Plenty of people up in Forthweg would probably be glad never to see Ceorl again, either. Sidroc didn’t say that. It held true for him as well. It held true for a lot of the men in Plegmund’s Brigade.
Sergeant Werferth, Sidroc judged, was one of the few for whom it might not hold true. Werferth hadn’t joined the Brigade because everyone hated him. He’d joined because he liked being a soldier, and this gave him the chance to keep doing what he liked and what he was good at.
Before Sidroc could say anything along those lines, a runner came trotting up and spoke in Algarvian, which meant Brigade business: “Brigadier Polinesso orders everybody who’s not on patrol to report to the village of Ossiach at midafternoon. He’s got something special to say.”
“Must be special,” Sidroc said. “He’s never done anything like this before.”
“Do you know what it i
s?” Ceorl asked the runner, who shook his head. Ceorl cursed the fellow as he went off to spread the word elsewhere.
“Something special,” Werferth repeated in musing tones. “I wonder what it could be. You don’t suppose the war’s over, do you?”
Sidroc and Ceorl both laughed. “Fat chance,” Sidroc said. Werferth looked rueful. After a moment, he laughed, too. Sidroc didn’t think the war would ever end.
Ossiach wasn’t far away. The rough-looking, bearded men of the Brigade filled the market square to the bursting point.
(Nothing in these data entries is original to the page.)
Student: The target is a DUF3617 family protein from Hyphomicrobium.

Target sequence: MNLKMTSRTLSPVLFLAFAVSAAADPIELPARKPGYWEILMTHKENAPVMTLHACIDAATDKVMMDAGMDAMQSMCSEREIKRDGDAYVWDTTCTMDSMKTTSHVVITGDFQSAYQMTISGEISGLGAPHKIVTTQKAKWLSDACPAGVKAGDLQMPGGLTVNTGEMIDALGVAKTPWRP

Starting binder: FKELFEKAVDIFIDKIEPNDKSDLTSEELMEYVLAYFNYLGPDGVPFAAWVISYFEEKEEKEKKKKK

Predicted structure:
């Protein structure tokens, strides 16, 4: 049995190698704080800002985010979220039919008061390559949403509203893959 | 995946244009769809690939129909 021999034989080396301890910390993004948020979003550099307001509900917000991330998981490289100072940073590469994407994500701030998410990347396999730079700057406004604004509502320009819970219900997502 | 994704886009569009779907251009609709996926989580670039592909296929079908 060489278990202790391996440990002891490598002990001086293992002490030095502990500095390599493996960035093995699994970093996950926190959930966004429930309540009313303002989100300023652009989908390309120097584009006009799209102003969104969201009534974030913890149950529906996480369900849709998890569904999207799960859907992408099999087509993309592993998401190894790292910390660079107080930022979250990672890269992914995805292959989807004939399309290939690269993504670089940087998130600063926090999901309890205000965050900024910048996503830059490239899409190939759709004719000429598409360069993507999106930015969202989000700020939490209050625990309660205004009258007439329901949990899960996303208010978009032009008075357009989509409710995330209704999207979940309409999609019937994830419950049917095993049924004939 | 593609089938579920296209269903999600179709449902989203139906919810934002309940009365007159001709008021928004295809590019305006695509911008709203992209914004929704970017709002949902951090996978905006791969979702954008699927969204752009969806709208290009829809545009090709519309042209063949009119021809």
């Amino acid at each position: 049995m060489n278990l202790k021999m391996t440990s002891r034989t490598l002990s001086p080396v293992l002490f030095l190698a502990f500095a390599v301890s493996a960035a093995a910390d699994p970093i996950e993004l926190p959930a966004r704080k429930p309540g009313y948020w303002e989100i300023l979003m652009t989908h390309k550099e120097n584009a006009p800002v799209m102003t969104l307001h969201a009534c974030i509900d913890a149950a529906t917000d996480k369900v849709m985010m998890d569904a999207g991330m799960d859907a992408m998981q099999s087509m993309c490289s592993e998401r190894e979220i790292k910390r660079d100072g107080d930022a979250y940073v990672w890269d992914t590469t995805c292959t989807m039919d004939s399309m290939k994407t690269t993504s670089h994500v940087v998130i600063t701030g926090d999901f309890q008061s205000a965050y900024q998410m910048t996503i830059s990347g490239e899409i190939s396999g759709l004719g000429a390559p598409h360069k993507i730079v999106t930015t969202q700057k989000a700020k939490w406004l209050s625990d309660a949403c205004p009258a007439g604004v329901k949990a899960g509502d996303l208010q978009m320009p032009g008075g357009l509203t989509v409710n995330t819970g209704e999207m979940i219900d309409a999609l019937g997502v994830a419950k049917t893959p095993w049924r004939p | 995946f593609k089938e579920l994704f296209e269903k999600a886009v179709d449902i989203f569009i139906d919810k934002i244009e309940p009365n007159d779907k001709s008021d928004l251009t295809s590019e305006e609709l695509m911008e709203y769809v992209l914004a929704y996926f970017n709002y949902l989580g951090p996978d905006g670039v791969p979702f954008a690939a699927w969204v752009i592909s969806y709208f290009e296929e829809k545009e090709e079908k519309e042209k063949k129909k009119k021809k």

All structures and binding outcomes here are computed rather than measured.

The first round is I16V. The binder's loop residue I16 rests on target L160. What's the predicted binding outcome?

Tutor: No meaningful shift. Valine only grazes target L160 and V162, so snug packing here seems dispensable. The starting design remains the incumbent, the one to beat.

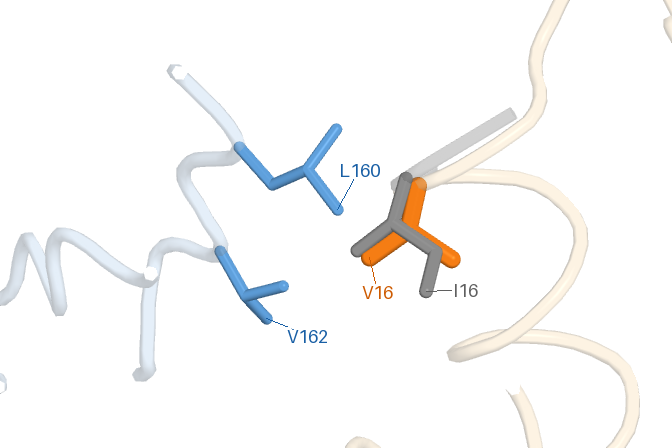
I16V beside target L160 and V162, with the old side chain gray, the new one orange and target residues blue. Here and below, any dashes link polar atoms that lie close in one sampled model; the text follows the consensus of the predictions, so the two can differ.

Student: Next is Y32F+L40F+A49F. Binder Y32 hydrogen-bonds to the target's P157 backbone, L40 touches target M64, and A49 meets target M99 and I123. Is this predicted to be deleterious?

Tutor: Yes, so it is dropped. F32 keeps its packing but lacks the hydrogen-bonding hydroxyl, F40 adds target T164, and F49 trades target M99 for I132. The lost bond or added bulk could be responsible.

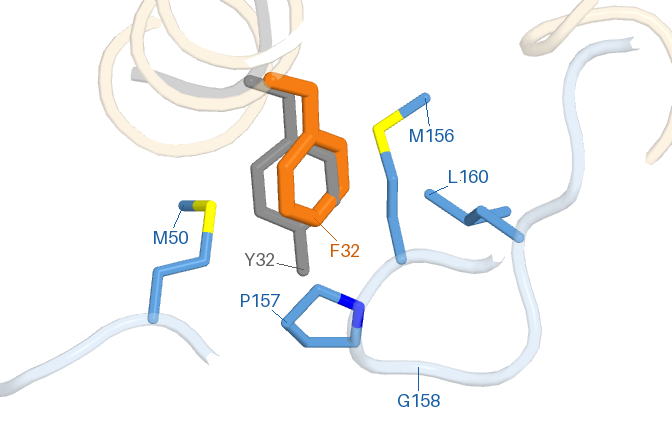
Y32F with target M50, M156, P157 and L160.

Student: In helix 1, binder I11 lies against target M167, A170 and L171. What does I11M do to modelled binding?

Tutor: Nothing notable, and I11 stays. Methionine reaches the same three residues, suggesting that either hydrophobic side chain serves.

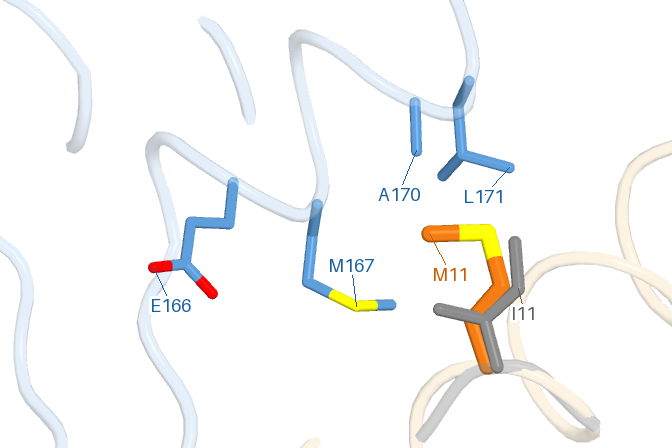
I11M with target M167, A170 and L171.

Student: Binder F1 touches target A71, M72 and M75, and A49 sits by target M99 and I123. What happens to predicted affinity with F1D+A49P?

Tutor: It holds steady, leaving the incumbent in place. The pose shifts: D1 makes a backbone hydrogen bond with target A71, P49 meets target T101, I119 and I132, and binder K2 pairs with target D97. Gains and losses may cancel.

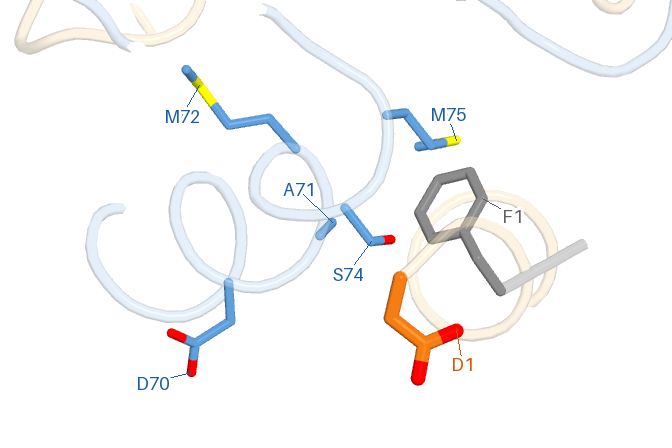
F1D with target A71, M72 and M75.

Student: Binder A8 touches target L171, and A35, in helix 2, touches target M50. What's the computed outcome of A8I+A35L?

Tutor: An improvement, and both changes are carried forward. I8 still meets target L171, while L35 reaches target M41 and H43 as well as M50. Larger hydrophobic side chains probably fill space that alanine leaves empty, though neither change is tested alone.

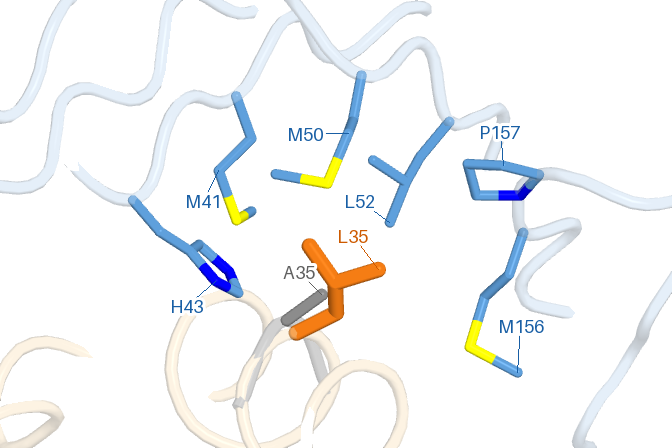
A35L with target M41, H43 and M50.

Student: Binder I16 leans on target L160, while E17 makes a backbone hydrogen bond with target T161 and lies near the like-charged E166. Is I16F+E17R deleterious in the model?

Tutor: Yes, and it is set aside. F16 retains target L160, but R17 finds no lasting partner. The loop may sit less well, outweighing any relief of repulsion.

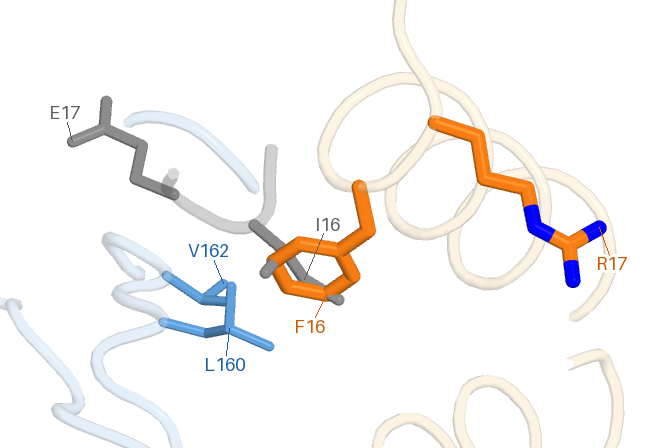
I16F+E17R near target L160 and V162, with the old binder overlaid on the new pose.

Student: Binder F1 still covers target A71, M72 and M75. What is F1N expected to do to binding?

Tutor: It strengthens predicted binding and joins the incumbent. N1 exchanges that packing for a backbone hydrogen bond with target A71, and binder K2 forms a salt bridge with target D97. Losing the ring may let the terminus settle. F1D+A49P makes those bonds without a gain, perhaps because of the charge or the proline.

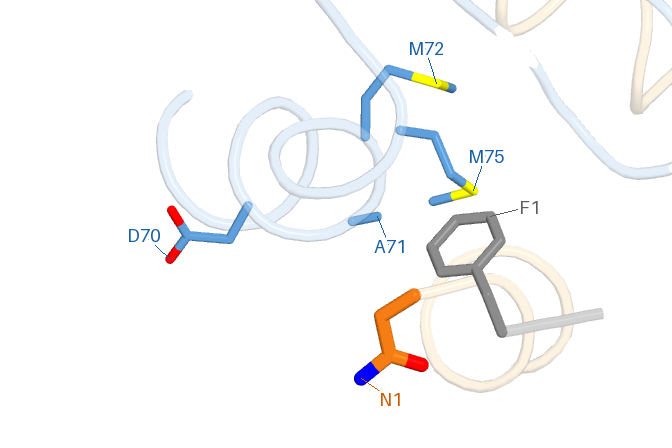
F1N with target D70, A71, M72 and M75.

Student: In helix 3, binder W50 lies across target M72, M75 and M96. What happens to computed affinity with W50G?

If any Unkerlanters remained in the village, they prudently stayed out of sight.
Brigadier Polinesso climbed up onto a crate so the soldiers he commanded could see him. “We have a special new regiment alongside of us on the left, men,” he said. “You need to know this, so you will not take them for the enemy. They will wear the flag of Algarve on their left tunic sleeves. We expect them to fight like tigers-like tigers, do you hear?”
“Aye, Brigadier,” the assembled men of the Brigade chorused.
“Good. Very good. You are dismissed,” Polinesso said.
Sidroc scratched his head all the way back to his squad’s encampment. “What in blazes was he talking about? Who’s coming in next to us? We know about the Algarvians. We know about the Yaninans.”
“I’d like to kill the Yaninans, the way they run,” Ceorl said.
“They had some regiments of Sibians,” Werferth said, “but I think the Sibs went into Sulingen and never came out. Besides, Mezentio’s lost Sibiu, so he won’t get any more regiments there.”
“Black Zuwayzin?” Sidroc suggested.
Ceorl howled laughter. “I’d like to see those naked whoresons down here, especially in the wintertime. They’d freeze their balls off, and that’s no joke.”
“Besides,” Werferth added, “they don’t wear tunics. How can they put flags on the sleeves of tunics they aren’t wearing?”
“All right, not Zuwayzin,” Sidroc said. “But who, then?”